A while ago I was co-teaching an online poetry course  called Poetic Forms. One of the aims of the course was to introduce the various forms that poetry can take, to read examples of each form and to experiment with writing in the forms. Throughout the course I set myself the challenge of writing a poem in every form that the course covered. One of my least favourite forms was the sestina.

This definition might go some way to explaining why.

 Definition of Sestina - The sestina is a challenging form in which, rather than simply rhyming, the actual line-ending words are repeated in successive stanzas in a designated rotating order. A sestina consists of six six-line stanzas, concluding with a three-line “envoi” which incorporates all the line-ending words, some hidden inside the closing lines. The prescribed pattern for using the six line-ending words is:

1st stanza 1 2 3 4 5 6
2nd stanza 6 1 5 2 4 3
3rd stanza 3 6 4 1 2 5
4th stanza 5 3 2 6 1 4
5th stanza 4 5 1 3 6 2
6th stanza 2 4 6 5 3 1
envoi 2--5 4--3 6—1


It feels a lot like hard mathematical work.

Here is a sestina by Elizabeth Bishop

Sestina
September rain falls on the house.
In the failing light, the old grandmother
sits in the kitchen with the child
beside the Little Marvel Stove,
reading the jokes from the almanac,
laughing and talking to hide her tears.

She thinks that her equinoctial tears
and the rain that beats on the roof of the house
were both foretold by the almanac,
but only known to a grandmother.
The iron kettle sings on the stove.
She cuts some bread and says to the child,

It's time for tea now; but the child
is watching the teakettle's small hard tears
dance like mad on the hot black stove,
the way the rain must dance on the house.
Tidying up, the old grandmother
hangs up the clever almanac

on its string.
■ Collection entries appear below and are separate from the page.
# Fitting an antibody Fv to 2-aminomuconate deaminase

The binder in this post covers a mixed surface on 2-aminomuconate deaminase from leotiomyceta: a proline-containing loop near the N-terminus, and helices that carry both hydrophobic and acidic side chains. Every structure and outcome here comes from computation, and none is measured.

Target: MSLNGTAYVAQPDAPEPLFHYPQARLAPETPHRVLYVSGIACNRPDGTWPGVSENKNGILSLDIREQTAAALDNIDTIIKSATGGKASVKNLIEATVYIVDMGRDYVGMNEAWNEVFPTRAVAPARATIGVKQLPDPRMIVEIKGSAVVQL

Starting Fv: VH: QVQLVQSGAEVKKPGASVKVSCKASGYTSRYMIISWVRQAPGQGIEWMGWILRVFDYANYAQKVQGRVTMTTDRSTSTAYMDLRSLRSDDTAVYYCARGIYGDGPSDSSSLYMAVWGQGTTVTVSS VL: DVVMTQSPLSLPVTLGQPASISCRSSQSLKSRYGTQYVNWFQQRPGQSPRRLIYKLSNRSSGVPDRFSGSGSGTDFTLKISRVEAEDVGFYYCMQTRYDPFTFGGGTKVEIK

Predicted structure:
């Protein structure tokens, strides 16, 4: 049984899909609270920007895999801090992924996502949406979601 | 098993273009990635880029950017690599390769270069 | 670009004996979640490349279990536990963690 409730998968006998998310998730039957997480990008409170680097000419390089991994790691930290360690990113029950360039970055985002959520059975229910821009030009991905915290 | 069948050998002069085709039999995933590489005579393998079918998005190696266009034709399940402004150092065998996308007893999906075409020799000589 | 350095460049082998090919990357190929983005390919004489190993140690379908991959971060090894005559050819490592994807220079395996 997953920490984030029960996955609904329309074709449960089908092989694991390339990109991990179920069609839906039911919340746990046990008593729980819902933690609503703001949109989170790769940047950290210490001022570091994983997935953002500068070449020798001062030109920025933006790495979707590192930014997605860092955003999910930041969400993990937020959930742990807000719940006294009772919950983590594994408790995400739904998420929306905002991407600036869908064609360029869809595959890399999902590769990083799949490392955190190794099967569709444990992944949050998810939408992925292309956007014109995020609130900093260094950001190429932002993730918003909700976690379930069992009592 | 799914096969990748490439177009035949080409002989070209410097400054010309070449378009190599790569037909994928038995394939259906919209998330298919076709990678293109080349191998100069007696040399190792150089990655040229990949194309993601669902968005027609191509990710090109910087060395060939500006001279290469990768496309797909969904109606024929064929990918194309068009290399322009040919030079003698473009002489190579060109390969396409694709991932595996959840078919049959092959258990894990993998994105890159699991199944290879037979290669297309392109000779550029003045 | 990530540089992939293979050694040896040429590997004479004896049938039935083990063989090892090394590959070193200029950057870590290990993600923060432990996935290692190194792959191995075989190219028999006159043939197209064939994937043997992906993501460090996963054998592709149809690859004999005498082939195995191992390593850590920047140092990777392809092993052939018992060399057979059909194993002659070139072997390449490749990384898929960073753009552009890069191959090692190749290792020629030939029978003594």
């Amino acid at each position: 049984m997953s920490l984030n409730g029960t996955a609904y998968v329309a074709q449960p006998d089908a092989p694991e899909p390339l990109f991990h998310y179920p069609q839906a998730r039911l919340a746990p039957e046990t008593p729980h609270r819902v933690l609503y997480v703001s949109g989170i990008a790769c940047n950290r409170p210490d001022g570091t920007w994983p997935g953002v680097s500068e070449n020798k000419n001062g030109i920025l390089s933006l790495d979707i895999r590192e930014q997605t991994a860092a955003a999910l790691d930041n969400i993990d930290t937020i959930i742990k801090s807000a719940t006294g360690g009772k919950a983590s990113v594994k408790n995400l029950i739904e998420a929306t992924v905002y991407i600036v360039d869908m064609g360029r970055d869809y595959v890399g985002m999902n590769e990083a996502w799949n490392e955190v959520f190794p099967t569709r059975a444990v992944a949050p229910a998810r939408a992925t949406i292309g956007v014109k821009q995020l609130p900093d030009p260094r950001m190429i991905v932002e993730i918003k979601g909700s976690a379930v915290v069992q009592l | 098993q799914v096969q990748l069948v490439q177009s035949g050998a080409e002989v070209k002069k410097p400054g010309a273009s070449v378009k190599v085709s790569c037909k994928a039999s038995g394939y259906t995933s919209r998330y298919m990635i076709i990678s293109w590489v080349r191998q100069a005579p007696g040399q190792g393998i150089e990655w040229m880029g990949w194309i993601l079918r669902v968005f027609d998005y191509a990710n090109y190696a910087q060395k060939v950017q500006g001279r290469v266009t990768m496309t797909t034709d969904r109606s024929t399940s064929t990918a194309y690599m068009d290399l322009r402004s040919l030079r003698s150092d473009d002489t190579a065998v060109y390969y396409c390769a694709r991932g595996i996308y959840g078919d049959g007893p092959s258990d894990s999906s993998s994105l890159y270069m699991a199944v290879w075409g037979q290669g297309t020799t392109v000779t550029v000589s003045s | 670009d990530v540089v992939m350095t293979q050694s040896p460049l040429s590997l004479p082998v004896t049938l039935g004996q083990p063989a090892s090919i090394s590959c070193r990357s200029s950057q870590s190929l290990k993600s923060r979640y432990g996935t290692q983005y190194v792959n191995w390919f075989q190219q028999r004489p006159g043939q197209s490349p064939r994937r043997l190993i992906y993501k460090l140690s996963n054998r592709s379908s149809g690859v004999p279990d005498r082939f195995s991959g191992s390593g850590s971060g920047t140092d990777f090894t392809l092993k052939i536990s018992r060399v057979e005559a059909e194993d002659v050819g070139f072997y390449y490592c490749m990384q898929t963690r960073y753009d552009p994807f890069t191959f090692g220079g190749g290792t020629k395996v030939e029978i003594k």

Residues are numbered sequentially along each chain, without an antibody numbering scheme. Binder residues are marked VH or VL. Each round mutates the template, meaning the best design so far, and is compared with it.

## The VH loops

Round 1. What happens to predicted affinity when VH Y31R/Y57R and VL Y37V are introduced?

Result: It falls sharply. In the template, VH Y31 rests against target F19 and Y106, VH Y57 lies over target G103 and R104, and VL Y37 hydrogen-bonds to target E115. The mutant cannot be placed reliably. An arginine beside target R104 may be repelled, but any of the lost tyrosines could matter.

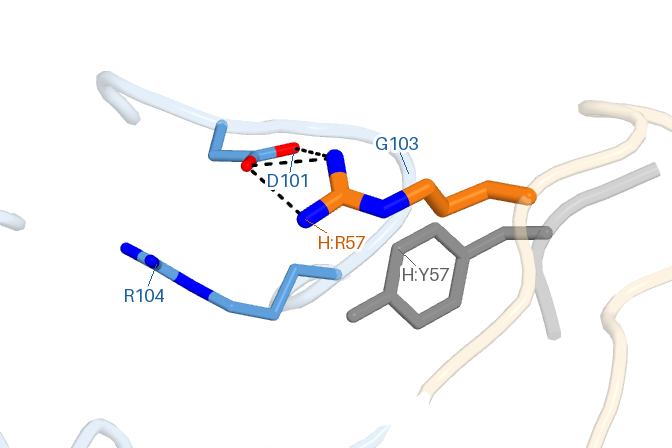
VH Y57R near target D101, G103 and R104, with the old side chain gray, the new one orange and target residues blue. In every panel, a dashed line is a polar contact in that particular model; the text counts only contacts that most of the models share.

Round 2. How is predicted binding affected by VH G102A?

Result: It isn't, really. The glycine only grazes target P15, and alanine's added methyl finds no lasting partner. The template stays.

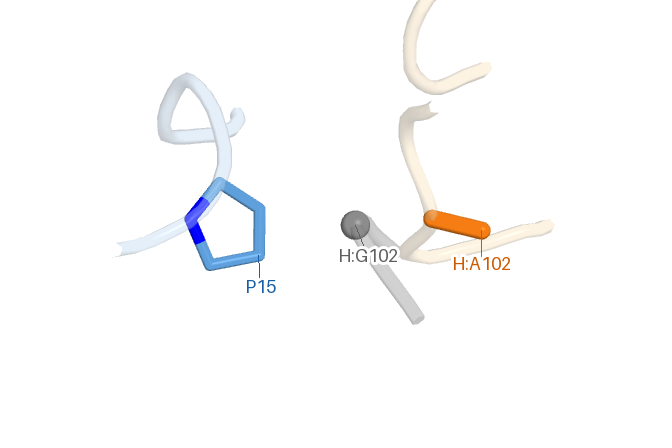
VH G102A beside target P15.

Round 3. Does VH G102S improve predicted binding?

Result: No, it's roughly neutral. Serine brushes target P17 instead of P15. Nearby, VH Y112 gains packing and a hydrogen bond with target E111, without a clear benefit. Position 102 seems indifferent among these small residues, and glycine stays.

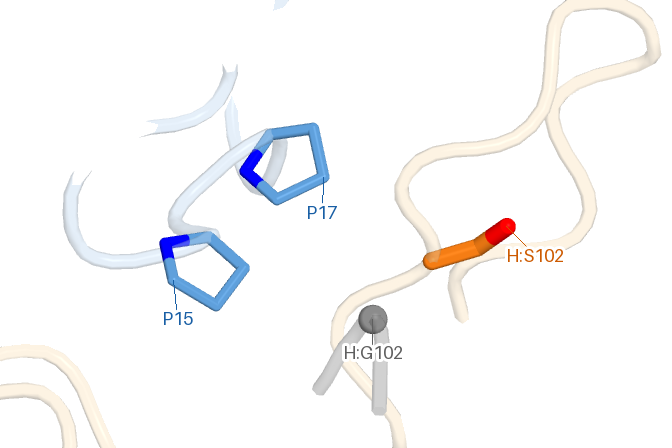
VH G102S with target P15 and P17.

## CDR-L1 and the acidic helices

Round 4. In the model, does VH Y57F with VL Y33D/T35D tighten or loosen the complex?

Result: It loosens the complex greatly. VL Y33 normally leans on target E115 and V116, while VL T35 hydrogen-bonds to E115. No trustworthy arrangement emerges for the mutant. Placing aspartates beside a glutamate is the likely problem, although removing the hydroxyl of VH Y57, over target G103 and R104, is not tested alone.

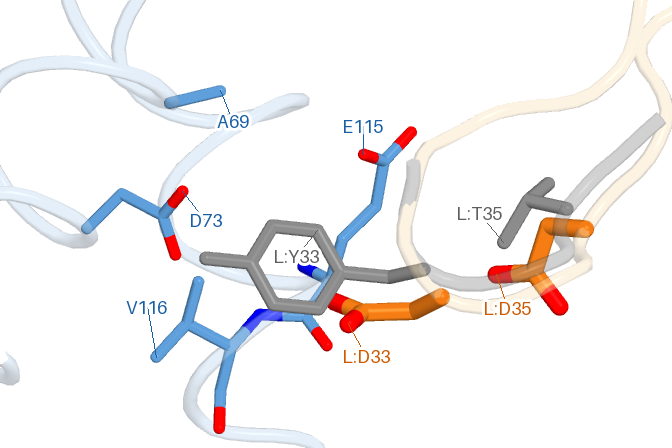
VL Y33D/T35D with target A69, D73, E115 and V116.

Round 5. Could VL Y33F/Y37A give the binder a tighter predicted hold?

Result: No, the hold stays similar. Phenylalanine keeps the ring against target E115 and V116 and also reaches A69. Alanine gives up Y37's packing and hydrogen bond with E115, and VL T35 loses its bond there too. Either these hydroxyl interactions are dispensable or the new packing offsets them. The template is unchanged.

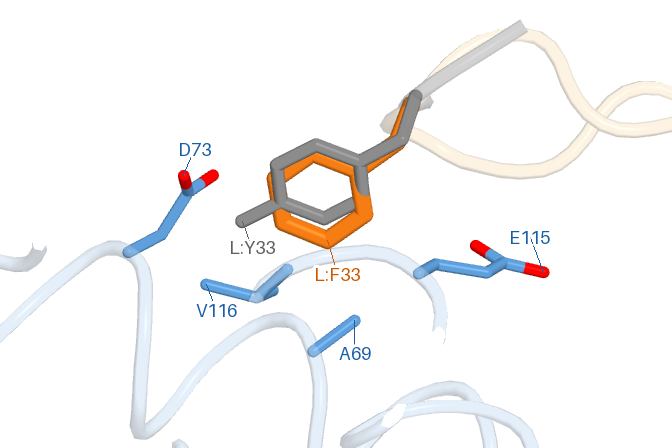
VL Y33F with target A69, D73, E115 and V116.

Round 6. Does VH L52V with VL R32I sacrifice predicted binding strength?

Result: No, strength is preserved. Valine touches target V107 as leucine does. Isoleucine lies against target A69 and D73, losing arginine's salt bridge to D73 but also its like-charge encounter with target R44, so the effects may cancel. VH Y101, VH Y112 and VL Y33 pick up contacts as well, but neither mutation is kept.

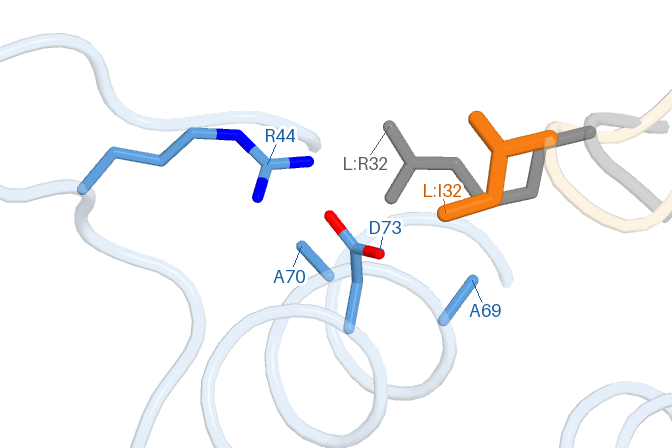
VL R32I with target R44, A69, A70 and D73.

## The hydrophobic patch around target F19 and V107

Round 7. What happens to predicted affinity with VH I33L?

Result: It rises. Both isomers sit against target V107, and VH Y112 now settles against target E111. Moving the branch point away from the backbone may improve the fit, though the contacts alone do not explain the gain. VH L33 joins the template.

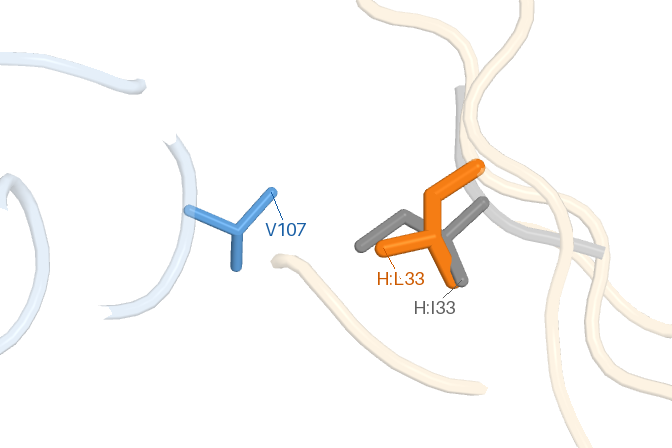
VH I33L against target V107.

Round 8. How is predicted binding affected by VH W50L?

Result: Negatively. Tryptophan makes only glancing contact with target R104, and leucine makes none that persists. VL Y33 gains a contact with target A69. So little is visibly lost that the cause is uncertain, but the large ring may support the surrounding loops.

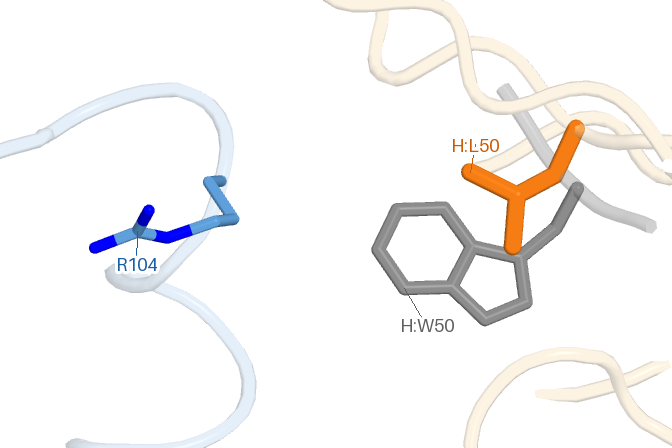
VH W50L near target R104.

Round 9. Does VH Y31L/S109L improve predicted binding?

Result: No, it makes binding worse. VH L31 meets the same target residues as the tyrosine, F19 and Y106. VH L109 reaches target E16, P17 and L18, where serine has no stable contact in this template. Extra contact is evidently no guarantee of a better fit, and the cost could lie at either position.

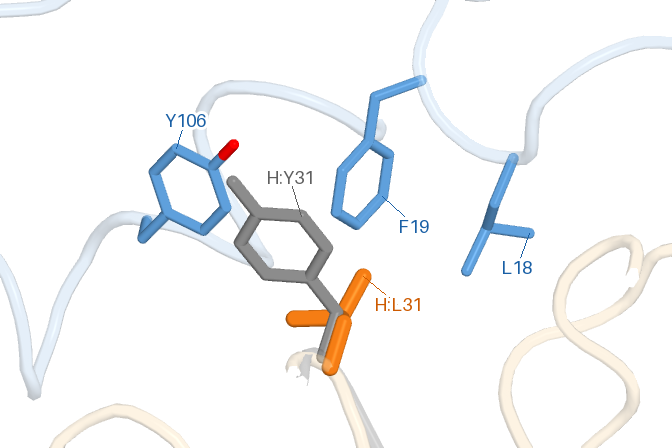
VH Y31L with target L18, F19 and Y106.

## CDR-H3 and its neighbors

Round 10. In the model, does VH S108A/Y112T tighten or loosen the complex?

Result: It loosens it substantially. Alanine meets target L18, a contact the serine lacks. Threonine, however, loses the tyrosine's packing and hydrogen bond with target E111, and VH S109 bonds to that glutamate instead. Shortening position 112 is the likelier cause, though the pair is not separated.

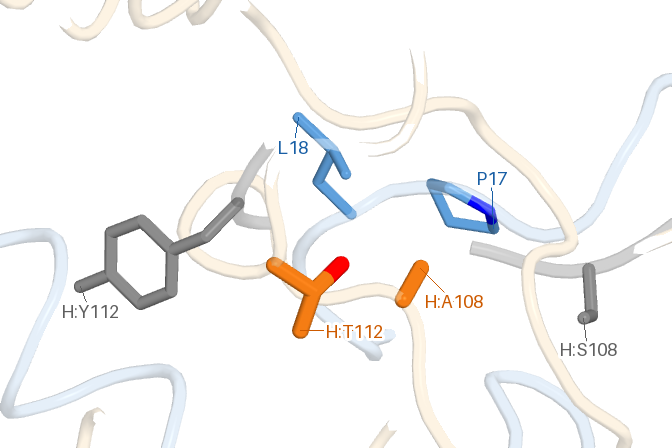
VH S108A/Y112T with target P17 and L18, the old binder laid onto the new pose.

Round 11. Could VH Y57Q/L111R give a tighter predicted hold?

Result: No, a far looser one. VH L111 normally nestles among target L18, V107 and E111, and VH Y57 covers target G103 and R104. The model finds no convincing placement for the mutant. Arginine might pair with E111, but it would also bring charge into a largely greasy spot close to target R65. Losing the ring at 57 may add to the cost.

Birdlike, the almanac
hovers half open above the child,
hovers above the old grandmother
and her teacup full of dark brown tears.
She shivers and says she thinks the house
feels chilly, and puts more wood in the stove.

It was to be, says the Marvel Stove.
I know what I know, says the almanac.
With crayons the child draws a rigid house
and a winding pathway. Then the child
puts in a man with buttons like tears
and shows it proudly to the grandmother.

But secretly, while the grandmother
busies herself about the stove,
the little moons fall down like tears
from between the pages of the almanac
into the flower bed the child
has carefully placed in the front of the house.

Time to plant tears, says the almanac.
The grandmother sings to the marvelous stove
and the child draws another inscrutable house.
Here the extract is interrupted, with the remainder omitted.